= Laurie McNeil =

American physicist

Laurie Elizabeth McNeil (born 1956) is an American condensed matter physicist and materials scientist whose research topics have included optical spectroscopy, the properties of crystals and semiconductors, and the synthesis of carbon nanotubes. She is Bernard Gray Distinguished Professor of Physics and Astronomy at the University of North Carolina at Chapel Hill.

McNeil is also a choral mezzo-soprano and has taught many freshman seminars on the physics of music.

==Education and career==
McNeil was born in Ann Arbor, Michigan on August 19, 1956. After attending Huron High School in Ann Arbor, she graduated from Radcliffe College and Harvard University in 1977 with a bachelor's degree in chemistry and a master's degree in physics, respectively. She went on to the University of Illinois Urbana-Champaign for advanced graduate study in physics, including also summer research at the Los Alamos National Laboratory, earning a second master's degree in 1979 and completing her Ph.D. in 1982. Her dissertation, The effect of pressure on the resistivity and Hall coefficient of amorphous metallic alloys, was supervised by David Lazarus.

After postdoctoral study with Mildred Dresselhaus at the Massachusetts Institute of Technology, supported by IBM, she became an assistant professor of physics and astronomy at the University of North Carolina at Chapel Hill in 1984, with an adjunct appointment in the Curriculum in Applied Sciences. At the time, she was the only woman with a tenure track position in the department. She was promoted to associate professor in 1991 and full professor in 1996. She chaired the Department of Physics and Astronomy from 2004 to 2009, and as chair acted to significantly increase the number of women faculty in the department. She also served as interim chair of the Curriculum in Applied and Materials Sciences from 2007 to 2008.

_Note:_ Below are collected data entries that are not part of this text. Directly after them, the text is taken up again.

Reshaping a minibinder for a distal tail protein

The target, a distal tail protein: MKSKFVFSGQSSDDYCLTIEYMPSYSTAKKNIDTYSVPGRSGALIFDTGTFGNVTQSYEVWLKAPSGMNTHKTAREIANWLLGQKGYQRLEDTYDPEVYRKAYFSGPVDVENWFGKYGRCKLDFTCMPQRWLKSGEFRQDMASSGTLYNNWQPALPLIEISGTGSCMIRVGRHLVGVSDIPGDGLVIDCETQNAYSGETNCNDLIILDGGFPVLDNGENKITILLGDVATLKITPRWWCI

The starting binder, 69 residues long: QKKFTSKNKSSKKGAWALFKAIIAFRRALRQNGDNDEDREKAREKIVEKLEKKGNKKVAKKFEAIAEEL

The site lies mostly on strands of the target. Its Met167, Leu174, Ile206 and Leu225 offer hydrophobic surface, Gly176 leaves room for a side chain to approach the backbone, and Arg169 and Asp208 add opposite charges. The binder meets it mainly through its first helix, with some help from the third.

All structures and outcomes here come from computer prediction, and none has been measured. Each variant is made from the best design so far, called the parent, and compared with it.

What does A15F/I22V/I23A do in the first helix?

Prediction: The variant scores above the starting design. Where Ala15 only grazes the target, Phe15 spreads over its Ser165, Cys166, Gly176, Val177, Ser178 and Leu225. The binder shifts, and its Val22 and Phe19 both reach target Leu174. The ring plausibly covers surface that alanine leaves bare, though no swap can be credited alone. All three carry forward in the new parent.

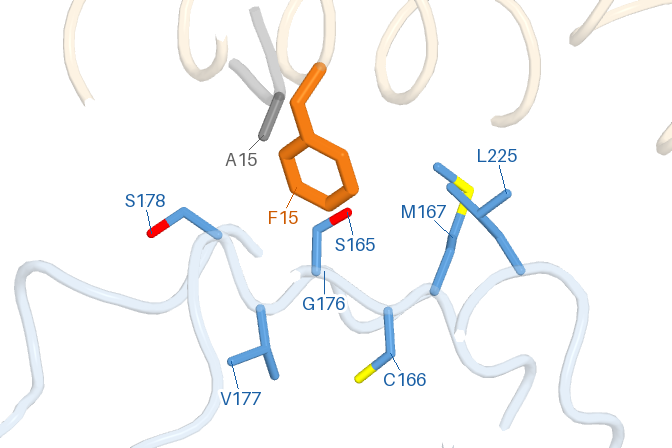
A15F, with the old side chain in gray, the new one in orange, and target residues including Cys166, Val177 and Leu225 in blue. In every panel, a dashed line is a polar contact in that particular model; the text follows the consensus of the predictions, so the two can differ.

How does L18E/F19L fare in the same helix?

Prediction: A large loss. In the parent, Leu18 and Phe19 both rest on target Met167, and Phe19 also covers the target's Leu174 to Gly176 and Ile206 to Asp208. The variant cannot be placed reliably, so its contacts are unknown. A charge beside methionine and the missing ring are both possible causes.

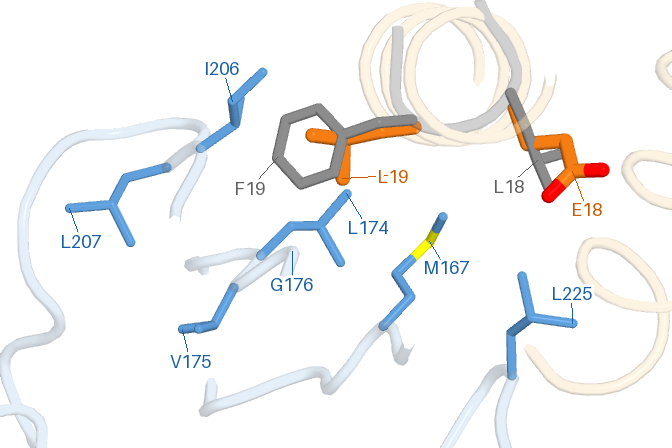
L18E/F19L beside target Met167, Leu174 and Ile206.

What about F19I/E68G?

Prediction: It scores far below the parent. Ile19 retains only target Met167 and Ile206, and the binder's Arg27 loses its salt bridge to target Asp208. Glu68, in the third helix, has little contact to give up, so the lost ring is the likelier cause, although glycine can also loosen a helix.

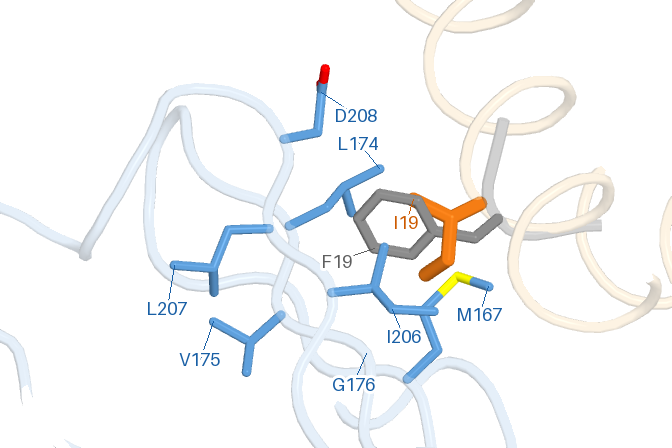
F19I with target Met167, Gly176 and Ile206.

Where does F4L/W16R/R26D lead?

McNeil chaired the Southeast Section of the American Physical Society (APS) for a term ending in 2012. She also chaired a joint task force of the APS and American Association of Physics Teachers on undergraduate physics education from 2014 to 2018.

==Recognition==
McNeil was named the Bowman and Gordon Gray Professor at the University of North Carolina in 1996, and named Bernard Gray Distinguished Professor in 2014.

In 2000, she became the inaugural Kathryn A. McCarthy lecturer in physics at Tufts University, and in 2007, she became the inaugural Dorothy Daspit lecturer in science at Tulane University. She was named a Sigma Xi Distinguished Lecturer for 2019–2021.

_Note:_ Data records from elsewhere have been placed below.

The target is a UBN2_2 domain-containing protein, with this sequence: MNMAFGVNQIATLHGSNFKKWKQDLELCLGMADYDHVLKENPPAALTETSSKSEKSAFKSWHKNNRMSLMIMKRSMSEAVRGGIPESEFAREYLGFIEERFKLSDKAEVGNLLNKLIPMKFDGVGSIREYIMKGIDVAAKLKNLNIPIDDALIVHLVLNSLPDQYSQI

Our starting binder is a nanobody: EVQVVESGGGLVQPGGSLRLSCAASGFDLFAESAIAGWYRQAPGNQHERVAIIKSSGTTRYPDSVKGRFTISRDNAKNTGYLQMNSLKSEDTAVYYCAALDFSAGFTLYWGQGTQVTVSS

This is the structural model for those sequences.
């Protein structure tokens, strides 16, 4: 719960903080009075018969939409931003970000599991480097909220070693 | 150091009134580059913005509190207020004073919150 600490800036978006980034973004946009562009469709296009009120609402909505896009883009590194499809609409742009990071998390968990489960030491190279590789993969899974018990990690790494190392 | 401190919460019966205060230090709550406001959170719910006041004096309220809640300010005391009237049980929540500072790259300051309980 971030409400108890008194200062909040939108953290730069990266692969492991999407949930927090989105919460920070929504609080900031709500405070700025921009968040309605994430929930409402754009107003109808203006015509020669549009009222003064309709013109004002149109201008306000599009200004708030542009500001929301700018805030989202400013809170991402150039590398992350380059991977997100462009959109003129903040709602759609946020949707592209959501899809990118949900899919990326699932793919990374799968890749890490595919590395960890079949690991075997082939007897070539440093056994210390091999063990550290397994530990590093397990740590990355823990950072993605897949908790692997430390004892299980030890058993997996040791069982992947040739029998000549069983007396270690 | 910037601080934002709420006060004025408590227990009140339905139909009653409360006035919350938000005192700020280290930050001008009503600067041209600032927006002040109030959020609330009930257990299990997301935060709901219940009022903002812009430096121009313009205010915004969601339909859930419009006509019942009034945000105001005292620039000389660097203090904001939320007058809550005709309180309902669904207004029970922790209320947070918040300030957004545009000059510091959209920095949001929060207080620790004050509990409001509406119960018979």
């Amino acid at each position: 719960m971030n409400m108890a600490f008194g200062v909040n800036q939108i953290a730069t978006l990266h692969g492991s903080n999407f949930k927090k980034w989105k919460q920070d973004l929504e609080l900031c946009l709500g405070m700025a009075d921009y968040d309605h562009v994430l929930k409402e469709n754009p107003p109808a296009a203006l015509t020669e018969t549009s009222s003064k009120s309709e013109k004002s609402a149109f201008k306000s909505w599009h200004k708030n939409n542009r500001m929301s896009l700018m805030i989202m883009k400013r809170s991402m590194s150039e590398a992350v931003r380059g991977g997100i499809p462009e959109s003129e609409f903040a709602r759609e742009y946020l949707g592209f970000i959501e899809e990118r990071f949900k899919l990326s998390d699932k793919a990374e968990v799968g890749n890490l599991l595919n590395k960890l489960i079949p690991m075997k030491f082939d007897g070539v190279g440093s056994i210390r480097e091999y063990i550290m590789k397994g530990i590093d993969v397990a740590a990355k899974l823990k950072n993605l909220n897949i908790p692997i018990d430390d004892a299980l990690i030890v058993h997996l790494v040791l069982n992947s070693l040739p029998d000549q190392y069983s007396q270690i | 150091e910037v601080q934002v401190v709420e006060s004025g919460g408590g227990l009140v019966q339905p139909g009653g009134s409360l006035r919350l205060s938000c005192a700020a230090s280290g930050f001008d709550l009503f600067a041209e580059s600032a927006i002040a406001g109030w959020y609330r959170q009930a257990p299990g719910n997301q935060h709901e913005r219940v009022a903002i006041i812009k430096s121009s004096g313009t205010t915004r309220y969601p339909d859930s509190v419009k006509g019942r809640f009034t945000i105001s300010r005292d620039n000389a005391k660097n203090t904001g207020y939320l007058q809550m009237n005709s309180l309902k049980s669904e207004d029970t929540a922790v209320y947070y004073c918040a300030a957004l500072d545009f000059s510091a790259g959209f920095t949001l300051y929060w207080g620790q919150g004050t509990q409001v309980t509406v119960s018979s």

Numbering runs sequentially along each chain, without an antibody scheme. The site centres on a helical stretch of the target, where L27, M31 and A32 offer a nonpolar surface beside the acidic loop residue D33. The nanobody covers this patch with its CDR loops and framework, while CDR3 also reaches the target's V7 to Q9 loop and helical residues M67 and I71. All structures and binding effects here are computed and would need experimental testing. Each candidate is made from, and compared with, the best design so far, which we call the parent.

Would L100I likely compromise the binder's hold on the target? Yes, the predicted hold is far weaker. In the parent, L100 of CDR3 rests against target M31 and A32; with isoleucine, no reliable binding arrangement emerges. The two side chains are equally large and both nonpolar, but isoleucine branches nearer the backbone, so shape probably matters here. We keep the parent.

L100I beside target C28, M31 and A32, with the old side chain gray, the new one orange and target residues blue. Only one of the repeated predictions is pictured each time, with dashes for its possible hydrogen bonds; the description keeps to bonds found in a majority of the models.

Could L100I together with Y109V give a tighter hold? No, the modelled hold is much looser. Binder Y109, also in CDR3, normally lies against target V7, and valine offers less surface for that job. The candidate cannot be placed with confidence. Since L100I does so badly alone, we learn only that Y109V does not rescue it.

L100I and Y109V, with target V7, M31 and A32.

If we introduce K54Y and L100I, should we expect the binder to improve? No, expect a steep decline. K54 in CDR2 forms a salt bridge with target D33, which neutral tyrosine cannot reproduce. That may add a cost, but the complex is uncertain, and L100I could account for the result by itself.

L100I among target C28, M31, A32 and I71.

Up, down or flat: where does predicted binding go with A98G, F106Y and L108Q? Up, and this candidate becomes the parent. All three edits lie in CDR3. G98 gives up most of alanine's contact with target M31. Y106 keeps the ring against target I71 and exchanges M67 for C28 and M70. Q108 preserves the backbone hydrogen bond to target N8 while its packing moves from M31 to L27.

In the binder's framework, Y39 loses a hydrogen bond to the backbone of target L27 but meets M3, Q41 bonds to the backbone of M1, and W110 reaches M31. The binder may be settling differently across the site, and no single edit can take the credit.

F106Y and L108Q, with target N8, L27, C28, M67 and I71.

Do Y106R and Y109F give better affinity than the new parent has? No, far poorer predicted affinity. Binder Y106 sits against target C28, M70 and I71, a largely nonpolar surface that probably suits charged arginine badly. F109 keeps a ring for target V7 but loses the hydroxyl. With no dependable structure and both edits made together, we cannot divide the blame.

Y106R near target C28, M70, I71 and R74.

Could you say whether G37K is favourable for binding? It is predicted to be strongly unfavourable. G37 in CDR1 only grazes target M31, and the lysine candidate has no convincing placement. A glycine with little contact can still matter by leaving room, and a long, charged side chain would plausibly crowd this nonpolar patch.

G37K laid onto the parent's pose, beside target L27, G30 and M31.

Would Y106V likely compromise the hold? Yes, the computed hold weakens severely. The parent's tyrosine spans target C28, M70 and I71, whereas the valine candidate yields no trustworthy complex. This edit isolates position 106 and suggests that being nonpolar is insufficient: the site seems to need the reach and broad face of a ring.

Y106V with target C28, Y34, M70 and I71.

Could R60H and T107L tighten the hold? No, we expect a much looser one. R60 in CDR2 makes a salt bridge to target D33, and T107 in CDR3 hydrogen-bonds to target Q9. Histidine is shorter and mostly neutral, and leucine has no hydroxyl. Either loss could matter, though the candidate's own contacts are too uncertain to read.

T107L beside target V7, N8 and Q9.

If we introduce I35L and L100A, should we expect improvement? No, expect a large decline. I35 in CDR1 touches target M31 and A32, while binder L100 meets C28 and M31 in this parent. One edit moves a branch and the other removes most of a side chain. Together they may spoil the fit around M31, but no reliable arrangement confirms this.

In 2001, she was named a Fellow of the American Physical Society, after a nomination from the APS Forum on Physics and Society, "for numerous contributions towards improving the climate for women in physics, including extending the Committee on the Status of Women in Physics Academic Site Visit Program and performing an extensive report on the dual-career couple problem." In 2019, the Southeast Section of the APS gave her their George B. Pegram Award for Excellence in Physics Education in the Southeast. In 2021, the APS Office of Government Affairs gave her their Five Sigma Physicist award for her participation in grassroots campaigns advocating government action on science policy issues, including supporting foreign students whose visas were endangered by the lack of in-person classes they could take during the COVID-19 pandemic.